To do. Every line of the records below that holds the word "domain" belongs in the answer.

(Provided information begins)

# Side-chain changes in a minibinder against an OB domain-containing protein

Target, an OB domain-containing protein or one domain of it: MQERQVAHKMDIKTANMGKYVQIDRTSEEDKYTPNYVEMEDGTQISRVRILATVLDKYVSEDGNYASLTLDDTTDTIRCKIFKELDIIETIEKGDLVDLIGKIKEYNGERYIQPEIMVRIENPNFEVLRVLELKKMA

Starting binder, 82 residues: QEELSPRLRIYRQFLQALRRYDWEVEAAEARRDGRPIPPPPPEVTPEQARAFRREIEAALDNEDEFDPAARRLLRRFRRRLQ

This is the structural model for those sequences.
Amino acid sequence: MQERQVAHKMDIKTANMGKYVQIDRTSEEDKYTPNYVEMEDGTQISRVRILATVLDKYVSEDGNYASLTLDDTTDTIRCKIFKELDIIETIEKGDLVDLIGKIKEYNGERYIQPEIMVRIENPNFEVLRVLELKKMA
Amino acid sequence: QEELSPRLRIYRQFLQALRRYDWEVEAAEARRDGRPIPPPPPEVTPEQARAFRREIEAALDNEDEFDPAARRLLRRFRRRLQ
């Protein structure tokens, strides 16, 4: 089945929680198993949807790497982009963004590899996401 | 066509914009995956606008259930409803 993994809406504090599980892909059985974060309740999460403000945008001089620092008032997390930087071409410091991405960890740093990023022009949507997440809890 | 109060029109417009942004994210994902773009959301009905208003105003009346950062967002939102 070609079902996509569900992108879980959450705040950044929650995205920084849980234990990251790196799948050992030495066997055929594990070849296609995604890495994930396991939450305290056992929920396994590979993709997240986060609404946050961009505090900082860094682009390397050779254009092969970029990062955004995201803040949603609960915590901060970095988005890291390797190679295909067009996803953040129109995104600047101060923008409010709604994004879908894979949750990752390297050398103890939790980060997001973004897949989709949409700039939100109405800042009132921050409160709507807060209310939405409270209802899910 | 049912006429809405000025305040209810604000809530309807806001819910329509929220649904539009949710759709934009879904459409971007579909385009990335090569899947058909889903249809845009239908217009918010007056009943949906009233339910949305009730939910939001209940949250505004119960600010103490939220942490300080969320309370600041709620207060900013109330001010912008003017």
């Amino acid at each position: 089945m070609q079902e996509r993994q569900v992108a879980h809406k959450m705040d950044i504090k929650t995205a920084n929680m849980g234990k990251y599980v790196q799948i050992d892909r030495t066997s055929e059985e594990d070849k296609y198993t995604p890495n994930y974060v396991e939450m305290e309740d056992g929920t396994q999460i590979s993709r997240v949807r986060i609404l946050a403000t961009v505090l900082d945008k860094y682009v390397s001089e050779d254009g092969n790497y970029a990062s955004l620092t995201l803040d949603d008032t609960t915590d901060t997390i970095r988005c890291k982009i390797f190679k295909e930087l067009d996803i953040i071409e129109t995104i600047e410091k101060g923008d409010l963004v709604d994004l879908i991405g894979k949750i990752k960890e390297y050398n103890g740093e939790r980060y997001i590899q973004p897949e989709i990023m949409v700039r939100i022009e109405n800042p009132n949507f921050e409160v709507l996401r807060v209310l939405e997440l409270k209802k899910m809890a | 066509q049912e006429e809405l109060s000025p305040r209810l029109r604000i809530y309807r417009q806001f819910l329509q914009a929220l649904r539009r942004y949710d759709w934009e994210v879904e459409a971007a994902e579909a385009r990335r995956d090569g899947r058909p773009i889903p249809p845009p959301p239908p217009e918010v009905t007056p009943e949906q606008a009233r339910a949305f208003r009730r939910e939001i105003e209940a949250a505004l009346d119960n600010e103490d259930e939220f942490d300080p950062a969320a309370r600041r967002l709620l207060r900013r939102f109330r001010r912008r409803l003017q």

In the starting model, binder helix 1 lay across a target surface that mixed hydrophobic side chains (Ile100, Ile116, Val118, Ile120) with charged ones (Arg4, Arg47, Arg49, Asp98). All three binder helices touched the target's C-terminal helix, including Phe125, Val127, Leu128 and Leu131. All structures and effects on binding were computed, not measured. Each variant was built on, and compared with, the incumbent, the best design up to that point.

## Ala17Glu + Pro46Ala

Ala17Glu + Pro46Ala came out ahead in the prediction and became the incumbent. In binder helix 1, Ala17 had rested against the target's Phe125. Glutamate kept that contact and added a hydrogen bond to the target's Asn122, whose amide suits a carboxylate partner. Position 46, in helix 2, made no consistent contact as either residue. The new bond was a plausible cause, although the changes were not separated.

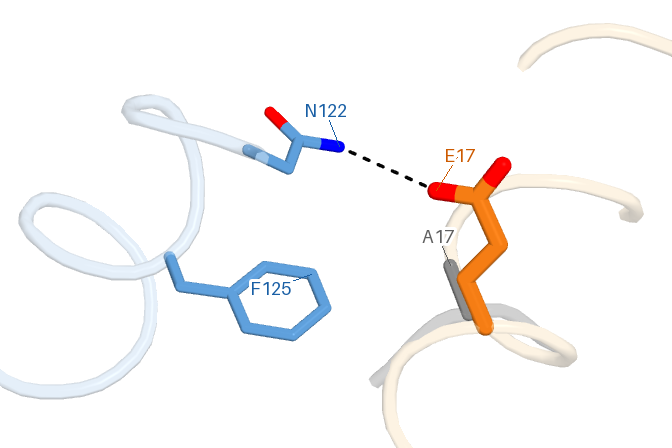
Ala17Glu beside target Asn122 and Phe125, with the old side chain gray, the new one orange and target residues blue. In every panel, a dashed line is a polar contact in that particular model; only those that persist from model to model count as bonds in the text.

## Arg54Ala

(Provided information ends)

Result.
# Side-chain changes in a minibinder against an OB domain-containing protein
Target, an OB domain-containing protein or one domain of it: MQERQVAHKMDIKTANMGKYVQIDRTSEEDKYTPNYVEMEDGTQISRVRILATVLDKYVSEDGNYASLTLDDTTDTIRCKIFKELDIIETIEKGDLVDLIGKIKEYNGERYIQPEIMVRIENPNFEVLRVLELKKMA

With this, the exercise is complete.